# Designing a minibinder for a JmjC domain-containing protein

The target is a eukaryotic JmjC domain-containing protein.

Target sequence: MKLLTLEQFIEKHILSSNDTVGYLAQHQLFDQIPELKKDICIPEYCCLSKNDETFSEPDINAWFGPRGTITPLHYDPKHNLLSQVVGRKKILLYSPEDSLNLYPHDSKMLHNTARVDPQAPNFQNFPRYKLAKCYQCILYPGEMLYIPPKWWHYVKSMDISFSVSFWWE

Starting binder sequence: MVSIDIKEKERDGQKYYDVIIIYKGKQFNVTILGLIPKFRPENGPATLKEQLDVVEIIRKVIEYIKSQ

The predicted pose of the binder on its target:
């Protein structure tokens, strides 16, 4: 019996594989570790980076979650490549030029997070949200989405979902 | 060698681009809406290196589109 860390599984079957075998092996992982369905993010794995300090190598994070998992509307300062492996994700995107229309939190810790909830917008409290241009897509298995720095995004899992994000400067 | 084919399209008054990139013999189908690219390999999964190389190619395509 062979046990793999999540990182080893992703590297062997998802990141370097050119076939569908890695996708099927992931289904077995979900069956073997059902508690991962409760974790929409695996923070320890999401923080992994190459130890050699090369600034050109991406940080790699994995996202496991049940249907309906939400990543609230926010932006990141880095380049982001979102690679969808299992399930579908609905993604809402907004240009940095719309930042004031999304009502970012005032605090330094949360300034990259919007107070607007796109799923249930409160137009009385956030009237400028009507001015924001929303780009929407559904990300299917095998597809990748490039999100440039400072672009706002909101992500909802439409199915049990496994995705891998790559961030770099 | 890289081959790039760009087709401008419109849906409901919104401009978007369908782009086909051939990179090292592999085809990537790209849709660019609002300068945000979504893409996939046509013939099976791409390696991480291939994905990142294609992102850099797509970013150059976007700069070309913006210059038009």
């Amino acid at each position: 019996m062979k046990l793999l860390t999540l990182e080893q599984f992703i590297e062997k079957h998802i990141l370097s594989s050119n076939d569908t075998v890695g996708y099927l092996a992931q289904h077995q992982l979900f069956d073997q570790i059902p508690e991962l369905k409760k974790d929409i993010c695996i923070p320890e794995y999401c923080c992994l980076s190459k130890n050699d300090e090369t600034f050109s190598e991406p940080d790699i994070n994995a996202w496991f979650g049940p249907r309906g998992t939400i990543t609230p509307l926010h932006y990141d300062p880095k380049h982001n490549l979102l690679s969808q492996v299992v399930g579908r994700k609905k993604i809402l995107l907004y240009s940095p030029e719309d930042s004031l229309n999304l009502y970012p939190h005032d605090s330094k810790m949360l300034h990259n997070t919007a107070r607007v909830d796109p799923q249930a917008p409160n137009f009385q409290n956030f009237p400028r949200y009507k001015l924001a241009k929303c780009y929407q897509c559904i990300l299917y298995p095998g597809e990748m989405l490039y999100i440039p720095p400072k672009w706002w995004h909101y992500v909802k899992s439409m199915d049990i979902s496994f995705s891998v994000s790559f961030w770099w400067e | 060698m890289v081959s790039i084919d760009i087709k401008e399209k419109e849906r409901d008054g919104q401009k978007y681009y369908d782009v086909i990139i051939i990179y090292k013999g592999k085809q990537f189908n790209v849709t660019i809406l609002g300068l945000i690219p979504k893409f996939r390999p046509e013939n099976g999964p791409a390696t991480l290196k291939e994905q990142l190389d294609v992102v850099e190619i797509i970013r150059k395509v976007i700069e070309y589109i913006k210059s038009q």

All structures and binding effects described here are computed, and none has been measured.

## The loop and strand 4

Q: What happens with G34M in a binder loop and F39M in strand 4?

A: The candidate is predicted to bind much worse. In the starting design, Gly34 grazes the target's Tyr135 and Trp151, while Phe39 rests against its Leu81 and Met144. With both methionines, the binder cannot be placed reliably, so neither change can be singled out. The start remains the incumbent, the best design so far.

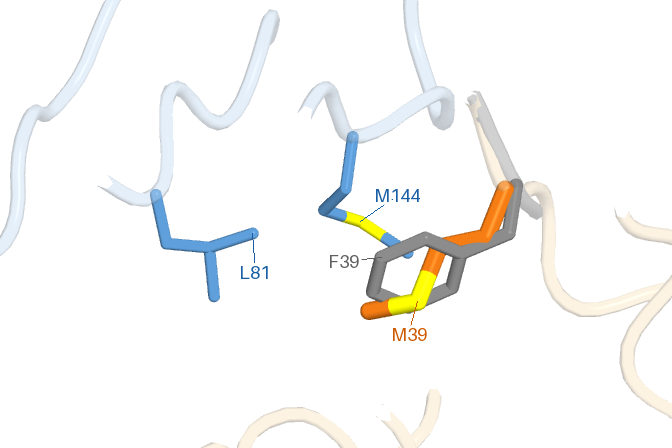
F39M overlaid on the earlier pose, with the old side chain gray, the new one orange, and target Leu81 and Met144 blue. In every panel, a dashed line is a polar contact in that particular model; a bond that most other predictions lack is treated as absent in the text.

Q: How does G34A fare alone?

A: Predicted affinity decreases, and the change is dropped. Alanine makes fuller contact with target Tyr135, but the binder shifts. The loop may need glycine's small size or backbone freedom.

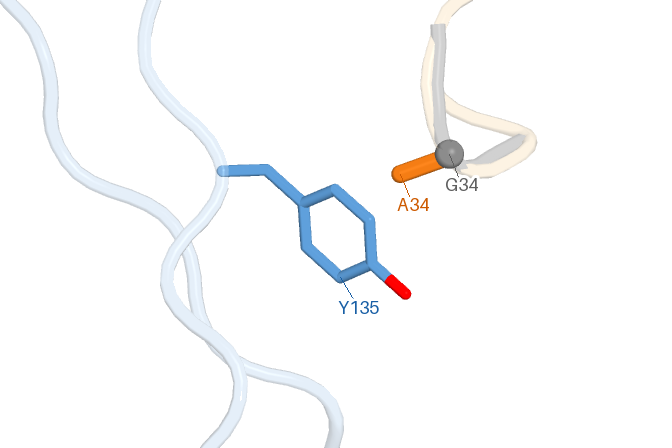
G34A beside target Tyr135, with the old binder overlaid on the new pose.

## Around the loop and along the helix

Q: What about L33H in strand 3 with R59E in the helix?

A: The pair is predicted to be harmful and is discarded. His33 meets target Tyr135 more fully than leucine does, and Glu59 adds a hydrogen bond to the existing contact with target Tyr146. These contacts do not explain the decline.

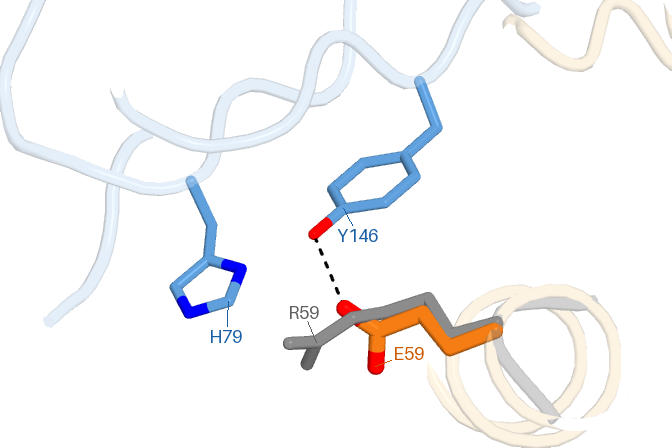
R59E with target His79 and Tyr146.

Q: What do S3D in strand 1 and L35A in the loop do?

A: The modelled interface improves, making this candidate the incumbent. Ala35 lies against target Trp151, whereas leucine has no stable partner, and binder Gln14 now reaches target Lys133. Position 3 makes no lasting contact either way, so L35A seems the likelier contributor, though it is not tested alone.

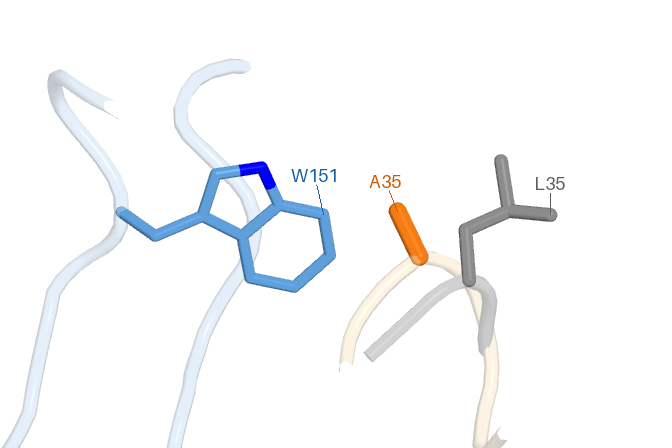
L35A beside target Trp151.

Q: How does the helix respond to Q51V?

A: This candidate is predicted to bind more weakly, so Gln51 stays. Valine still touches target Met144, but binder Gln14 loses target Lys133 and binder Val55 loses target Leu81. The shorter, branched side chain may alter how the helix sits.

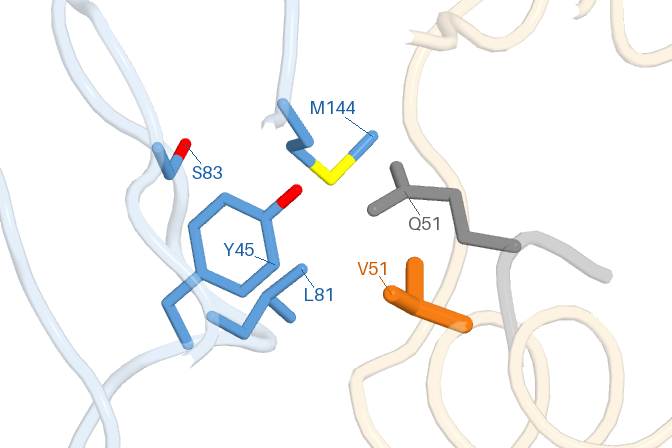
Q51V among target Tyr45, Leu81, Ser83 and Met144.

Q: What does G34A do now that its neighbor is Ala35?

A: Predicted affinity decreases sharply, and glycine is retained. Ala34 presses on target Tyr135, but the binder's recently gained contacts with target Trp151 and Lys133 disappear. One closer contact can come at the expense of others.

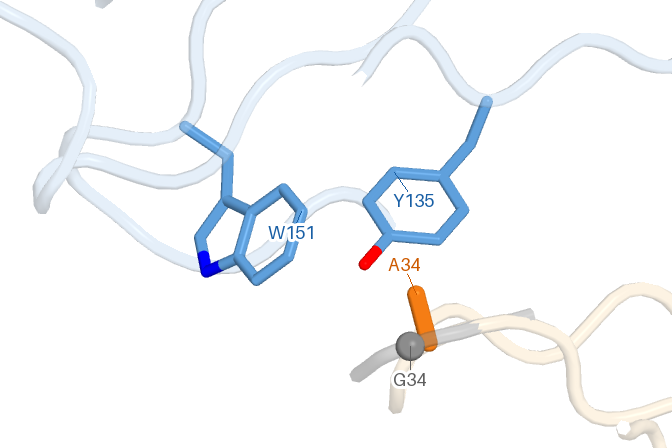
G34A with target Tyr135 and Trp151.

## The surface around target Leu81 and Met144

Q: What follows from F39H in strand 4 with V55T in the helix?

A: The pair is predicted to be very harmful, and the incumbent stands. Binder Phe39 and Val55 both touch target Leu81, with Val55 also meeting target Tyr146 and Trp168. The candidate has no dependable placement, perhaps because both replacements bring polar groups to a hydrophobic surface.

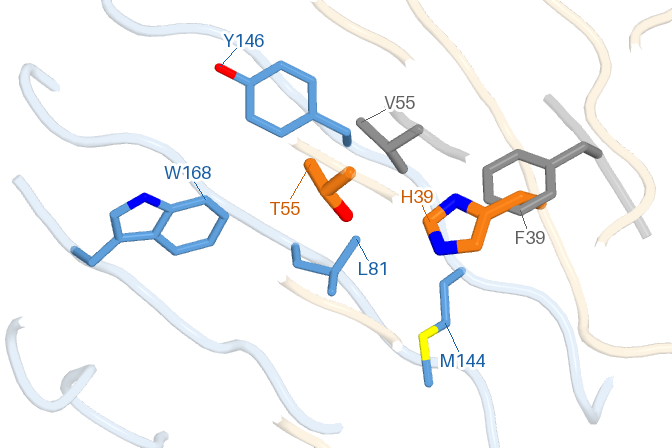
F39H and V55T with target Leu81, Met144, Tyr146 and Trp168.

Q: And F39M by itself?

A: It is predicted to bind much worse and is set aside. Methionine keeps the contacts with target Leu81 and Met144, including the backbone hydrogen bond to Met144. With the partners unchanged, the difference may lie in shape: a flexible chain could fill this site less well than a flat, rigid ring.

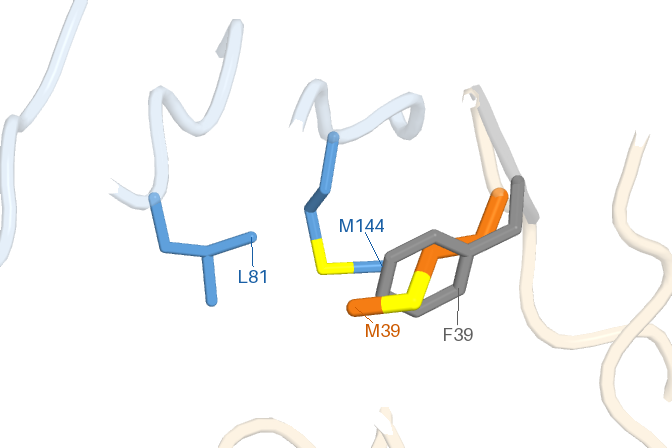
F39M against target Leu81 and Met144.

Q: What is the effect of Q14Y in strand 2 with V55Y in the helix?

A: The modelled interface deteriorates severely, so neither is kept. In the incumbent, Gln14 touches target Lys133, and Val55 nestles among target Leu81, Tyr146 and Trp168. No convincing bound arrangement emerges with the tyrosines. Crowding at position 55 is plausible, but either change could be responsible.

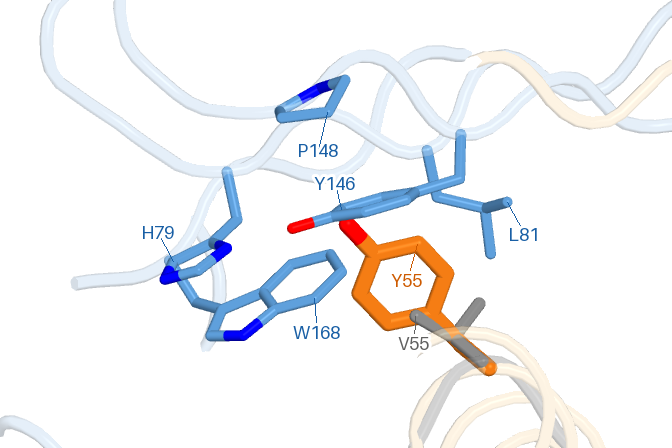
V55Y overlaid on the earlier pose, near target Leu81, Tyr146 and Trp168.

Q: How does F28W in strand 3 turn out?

-=-=-

## [What to do]
Without including any image, reproduce the full listing above as written.

## [The answer]
# Designing a minibinder for a JmjC domain-containing protein

The target is a eukaryotic JmjC domain-containing protein.

Target sequence: MKLLTLEQFIEKHILSSNDTVGYLAQHQLFDQIPELKKDICIPEYCCLSKNDETFSEPDINAWFGPRGTITPLHYDPKHNLLSQVVGRKKILLYSPEDSLNLYPHDSKMLHNTARVDPQAPNFQNFPRYKLAKCYQCILYPGEMLYIPPKWWHYVKSMDISFSVSFWWE

Starting binder sequence: MVSIDIKEKERDGQKYYDVIIIYKGKQFNVTILGLIPKFRPENGPATLKEQLDVVEIIRKVIEYIKSQ

The predicted pose of the binder on its target:
């Protein structure tokens, strides 16, 4: 019996594989570790980076979650490549030029997070949200989405979902 | 060698681009809406290196589109 860390599984079957075998092996992982369905993010794995300090190598994070998992509307300062492996994700995107229309939190810790909830917008409290241009897509298995720095995004899992994000400067 | 084919399209008054990139013999189908690219390999999964190389190619395509 062979046990793999999540990182080893992703590297062997998802990141370097050119076939569908890695996708099927992931289904077995979900069956073997059902508690991962409760974790929409695996923070320890999401923080992994190459130890050699090369600034050109991406940080790699994995996202496991049940249907309906939400990543609230926010932006990141880095380049982001979102690679969808299992399930579908609905993604809402907004240009940095719309930042004031999304009502970012005032605090330094949360300034990259919007107070607007796109799923249930409160137009009385956030009237400028009507001015924001929303780009929407559904990300299917095998597809990748490039999100440039400072672009706002909101992500909802439409199915049990496994995705891998790559961030770099 | 890289081959790039760009087709401008419109849906409901919104401009978007369908782009086909051939990179090292592999085809990537790209849709660019609002300068945000979504893409996939046509013939099976791409390696991480291939994905990142294609992102850099797509970013150059976007700069070309913006210059038009």
């Amino acid at each position: 019996m062979k046990l793999l860390t999540l990182e080893q599984f992703i590297e062997k079957h998802i990141l370097s594989s050119n076939d569908t075998v890695g996708y099927l092996a992931q289904h077995q992982l979900f069956d073997q570790i059902p508690e991962l369905k409760k974790d929409i993010c695996i923070p320890e794995y999401c923080c992994l980076s190459k130890n050699d300090e090369t600034f050109s190598e991406p940080d790699i994070n994995a996202w496991f979650g049940p249907r309906g998992t939400i990543t609230p509307l926010h932006y990141d300062p880095k380049h982001n490549l979102l690679s969808q492996v299992v399930g579908r994700k609905k993604i809402l995107l907004y240009s940095p030029e719309d930042s004031l229309n999304l009502y970012p939190h005032d605090s330094k810790m949360l300034h990259n997070t919007a107070r607007v909830d796109p799923q249930a917008p409160n137009f009385q409290n956030f009237p400028r949200y009507k001015l924001a241009k929303c780009y929407q897509c559904i990300l299917y298995p095998g597809e990748m989405l490039y999100i440039p720095p400072k672009w706002w995004h909101y992500v909802k899992s439409m199915d049990i979902s496994f995705s891998v994000s790559f961030w770099w400067e | 060698m890289v081959s790039i084919d760009i087709k401008e399209k419109e849906r409901d008054g919104q401009k978007y681009y369908d782009v086909i990139i051939i990179y090292k013999g592999k085809q990537f189908n790209v849709t660019i809406l609002g300068l945000i690219p979504k893409f996939r390999p046509e013939n099976g999964p791409a390696t991480l290196k291939e994905q990142l190389d294609v992102v850099e190619i797509i970013r150059k395509v976007i700069e070309y589109i913006k210059s038009q």

All structures and binding effects described here are computed, and none has been measured.

## The loop and strand 4

Q: What happens with G34M in a binder loop and F39M in strand 4?

A: The candidate is predicted to bind much worse. In the starting design, Gly34 grazes the target's Tyr135 and Trp151, while Phe39 rests against its Leu81 and Met144. With both methionines, the binder cannot be placed reliably, so neither change can be singled out. The start remains the incumbent, the best design so far.

F39M overlaid on the earlier pose, with the old side chain gray, the new one orange, and target Leu81 and Met144 blue. In every panel, a dashed line is a polar contact in that particular model; a bond that most other predictions lack is treated as absent in the text.

Q: How does G34A fare alone?

A: Predicted affinity decreases, and the change is dropped. Alanine makes fuller contact with target Tyr135, but the binder shifts. The loop may need glycine's small size or backbone freedom.

G34A beside target Tyr135, with the old binder overlaid on the new pose.

## Around the loop and along the helix

Q: What about L33H in strand 3 with R59E in the helix?

A: The pair is predicted to be harmful and is discarded. His33 meets target Tyr135 more fully than leucine does, and Glu59 adds a hydrogen bond to the existing contact with target Tyr146. These contacts do not explain the decline.

R59E with target His79 and Tyr146.

Q: What do S3D in strand 1 and L35A in the loop do?

A: The modelled interface improves, making this candidate the incumbent. Ala35 lies against target Trp151, whereas leucine has no stable partner, and binder Gln14 now reaches target Lys133. Position 3 makes no lasting contact either way, so L35A seems the likelier contributor, though it is not tested alone.

L35A beside target Trp151.

Q: How does the helix respond to Q51V?

A: This candidate is predicted to bind more weakly, so Gln51 stays. Valine still touches target Met144, but binder Gln14 loses target Lys133 and binder Val55 loses target Leu81. The shorter, branched side chain may alter how the helix sits.

Q51V among target Tyr45, Leu81, Ser83 and Met144.

Q: What does G34A do now that its neighbor is Ala35?

A: Predicted affinity decreases sharply, and glycine is retained. Ala34 presses on target Tyr135, but the binder's recently gained contacts with target Trp151 and Lys133 disappear. One closer contact can come at the expense of others.

G34A with target Tyr135 and Trp151.

## The surface around target Leu81 and Met144

Q: What follows from F39H in strand 4 with V55T in the helix?

A: The pair is predicted to be very harmful, and the incumbent stands. Binder Phe39 and Val55 both touch target Leu81, with Val55 also meeting target Tyr146 and Trp168. The candidate has no dependable placement, perhaps because both replacements bring polar groups to a hydrophobic surface.

F39H and V55T with target Leu81, Met144, Tyr146 and Trp168.

Q: And F39M by itself?

A: It is predicted to bind much worse and is set aside. Methionine keeps the contacts with target Leu81 and Met144, including the backbone hydrogen bond to Met144. With the partners unchanged, the difference may lie in shape: a flexible chain could fill this site less well than a flat, rigid ring.

F39M against target Leu81 and Met144.

Q: What is the effect of Q14Y in strand 2 with V55Y in the helix?

A: The modelled interface deteriorates severely, so neither is kept. In the incumbent, Gln14 touches target Lys133, and Val55 nestles among target Leu81, Tyr146 and Trp168. No convincing bound arrangement emerges with the tyrosines. Crowding at position 55 is plausible, but either change could be responsible.

V55Y overlaid on the earlier pose, near target Leu81, Tyr146 and Trp168.

Q: How does F28W in strand 3 turn out?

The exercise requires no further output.